Among the entries below, only the lines from the one with "The binder met" through the one with "I56→E is shown" are wanted, reproduced exactly. Pictures are not wanted.

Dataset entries
-=-=-
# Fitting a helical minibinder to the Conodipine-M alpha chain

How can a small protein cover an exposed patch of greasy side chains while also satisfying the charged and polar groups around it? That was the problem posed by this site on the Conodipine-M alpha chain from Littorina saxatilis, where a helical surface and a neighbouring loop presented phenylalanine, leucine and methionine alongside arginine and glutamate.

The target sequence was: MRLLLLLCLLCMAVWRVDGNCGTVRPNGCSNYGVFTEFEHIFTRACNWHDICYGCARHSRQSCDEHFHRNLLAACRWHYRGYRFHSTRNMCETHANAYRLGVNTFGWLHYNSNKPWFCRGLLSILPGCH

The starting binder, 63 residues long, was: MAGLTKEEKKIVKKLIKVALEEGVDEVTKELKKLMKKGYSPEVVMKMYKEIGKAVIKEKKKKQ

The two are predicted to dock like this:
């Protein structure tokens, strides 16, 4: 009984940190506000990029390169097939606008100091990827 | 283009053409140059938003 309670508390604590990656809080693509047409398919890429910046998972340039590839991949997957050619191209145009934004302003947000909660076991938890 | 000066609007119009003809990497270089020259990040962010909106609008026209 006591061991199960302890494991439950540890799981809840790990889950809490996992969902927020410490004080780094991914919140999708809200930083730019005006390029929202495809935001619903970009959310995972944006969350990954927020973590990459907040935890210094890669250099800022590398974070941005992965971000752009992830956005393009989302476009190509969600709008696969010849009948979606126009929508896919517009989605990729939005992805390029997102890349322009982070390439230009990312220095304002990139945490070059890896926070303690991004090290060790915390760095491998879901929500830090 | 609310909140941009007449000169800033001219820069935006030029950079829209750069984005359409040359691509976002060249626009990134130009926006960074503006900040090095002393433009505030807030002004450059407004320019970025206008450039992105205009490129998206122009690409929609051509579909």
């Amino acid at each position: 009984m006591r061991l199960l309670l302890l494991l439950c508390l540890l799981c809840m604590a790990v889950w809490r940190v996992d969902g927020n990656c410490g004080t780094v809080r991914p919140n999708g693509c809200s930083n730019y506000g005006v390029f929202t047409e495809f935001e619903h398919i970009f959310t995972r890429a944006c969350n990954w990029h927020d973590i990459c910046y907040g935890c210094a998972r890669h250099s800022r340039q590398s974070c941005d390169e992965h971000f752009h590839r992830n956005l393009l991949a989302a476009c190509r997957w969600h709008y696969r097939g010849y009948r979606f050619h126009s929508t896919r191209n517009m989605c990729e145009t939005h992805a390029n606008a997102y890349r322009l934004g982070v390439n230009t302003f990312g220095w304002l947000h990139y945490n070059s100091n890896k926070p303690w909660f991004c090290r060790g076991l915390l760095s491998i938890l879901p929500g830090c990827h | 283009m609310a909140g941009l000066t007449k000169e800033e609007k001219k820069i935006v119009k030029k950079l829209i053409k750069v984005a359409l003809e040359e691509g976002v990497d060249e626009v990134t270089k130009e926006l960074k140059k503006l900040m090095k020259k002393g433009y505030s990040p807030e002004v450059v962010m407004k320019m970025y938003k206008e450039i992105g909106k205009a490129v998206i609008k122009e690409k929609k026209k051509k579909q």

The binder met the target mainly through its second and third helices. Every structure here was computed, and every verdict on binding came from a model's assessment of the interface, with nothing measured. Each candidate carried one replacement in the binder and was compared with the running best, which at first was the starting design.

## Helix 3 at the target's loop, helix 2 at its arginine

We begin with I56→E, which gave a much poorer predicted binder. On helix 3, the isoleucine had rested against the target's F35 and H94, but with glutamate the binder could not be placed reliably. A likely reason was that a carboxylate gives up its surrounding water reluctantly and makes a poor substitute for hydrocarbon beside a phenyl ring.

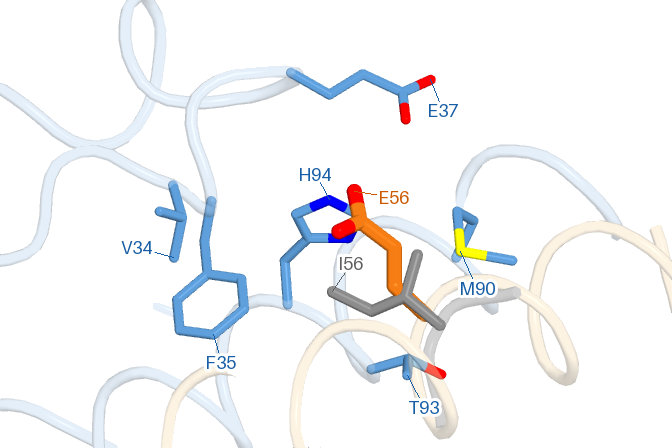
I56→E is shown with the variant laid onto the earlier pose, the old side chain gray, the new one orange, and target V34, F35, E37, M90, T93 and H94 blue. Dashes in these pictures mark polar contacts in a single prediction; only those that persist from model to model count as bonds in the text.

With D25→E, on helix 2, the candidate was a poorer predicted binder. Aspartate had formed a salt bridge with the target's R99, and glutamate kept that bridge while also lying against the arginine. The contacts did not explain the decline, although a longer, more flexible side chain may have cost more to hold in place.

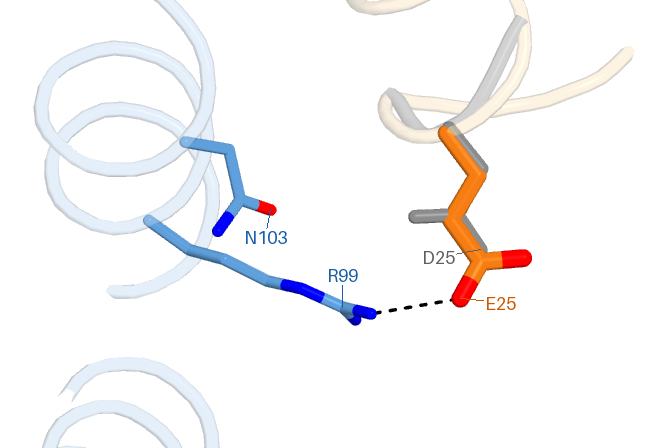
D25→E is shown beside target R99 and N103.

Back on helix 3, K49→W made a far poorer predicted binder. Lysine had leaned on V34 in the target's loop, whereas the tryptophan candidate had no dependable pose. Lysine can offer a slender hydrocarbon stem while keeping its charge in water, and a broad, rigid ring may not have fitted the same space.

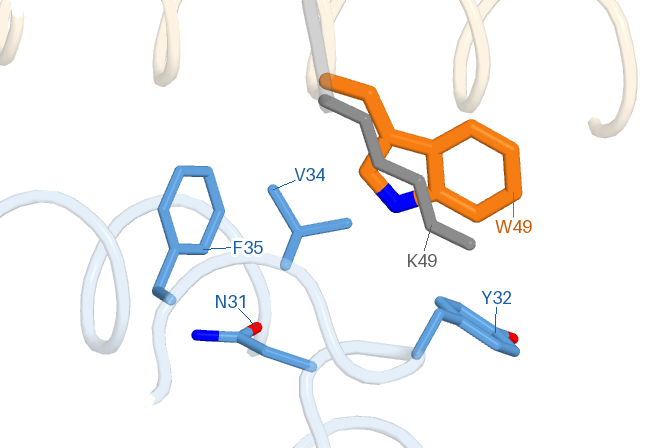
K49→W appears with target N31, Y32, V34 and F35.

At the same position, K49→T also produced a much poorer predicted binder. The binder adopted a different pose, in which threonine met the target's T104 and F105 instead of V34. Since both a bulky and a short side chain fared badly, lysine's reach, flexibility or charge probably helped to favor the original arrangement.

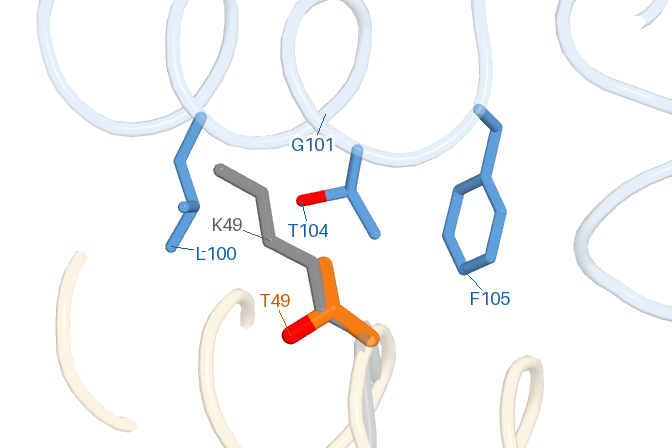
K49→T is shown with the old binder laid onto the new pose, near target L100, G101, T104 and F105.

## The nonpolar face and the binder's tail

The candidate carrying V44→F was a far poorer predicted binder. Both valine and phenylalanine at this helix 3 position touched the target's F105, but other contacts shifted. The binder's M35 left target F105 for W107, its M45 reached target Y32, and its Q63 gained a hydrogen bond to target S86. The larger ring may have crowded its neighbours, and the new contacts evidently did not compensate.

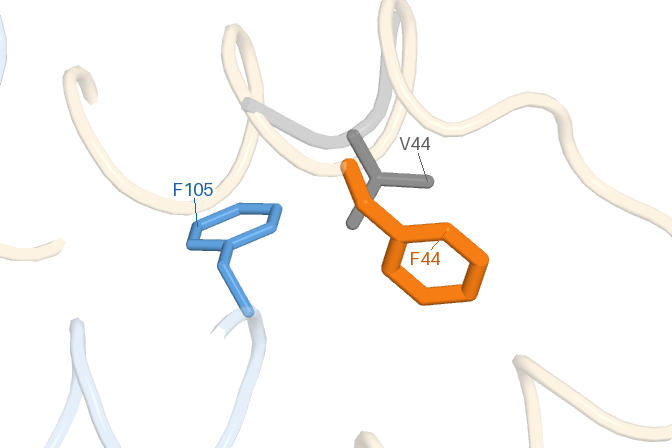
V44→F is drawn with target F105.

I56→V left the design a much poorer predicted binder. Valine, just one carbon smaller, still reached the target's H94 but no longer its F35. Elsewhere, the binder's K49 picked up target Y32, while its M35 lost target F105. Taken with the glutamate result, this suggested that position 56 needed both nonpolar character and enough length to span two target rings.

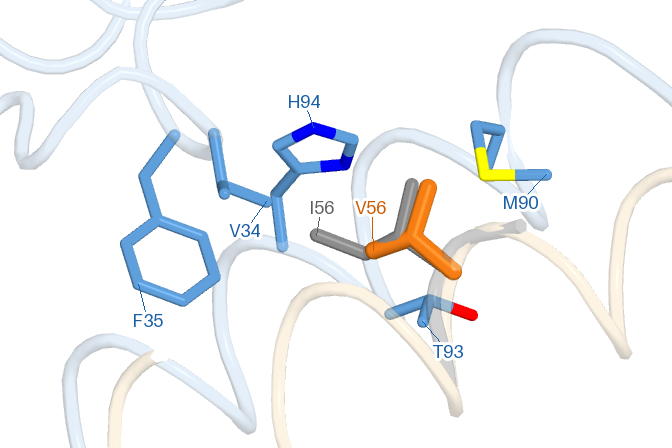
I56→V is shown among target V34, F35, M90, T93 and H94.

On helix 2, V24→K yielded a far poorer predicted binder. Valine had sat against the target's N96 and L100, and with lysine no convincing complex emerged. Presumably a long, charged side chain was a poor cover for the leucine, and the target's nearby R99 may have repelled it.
-=-=-
▶ ANSWER BOX:
The binder met the target mainly through its second and third helices. Every structure here was computed, and every verdict on binding came from a model's assessment of the interface, with nothing measured. Each candidate carried one replacement in the binder and was compared with the running best, which at first was the starting design.

## Helix 3 at the target's loop, helix 2 at its arginine

We begin with I56→E, which gave a much poorer predicted binder. On helix 3, the isoleucine had rested against the target's F35 and H94, but with glutamate the binder could not be placed reliably. A likely reason was that a carboxylate gives up its surrounding water reluctantly and makes a poor substitute for hydrocarbon beside a phenyl ring.

I56→E is shown with the variant laid onto the earlier pose, the old side chain gray, the new one orange, and target V34, F35, E37, M90, T93 and H94 blue. Dashes in these pictures mark polar contacts in a single prediction; only those that persist from model to model count as bonds in the text.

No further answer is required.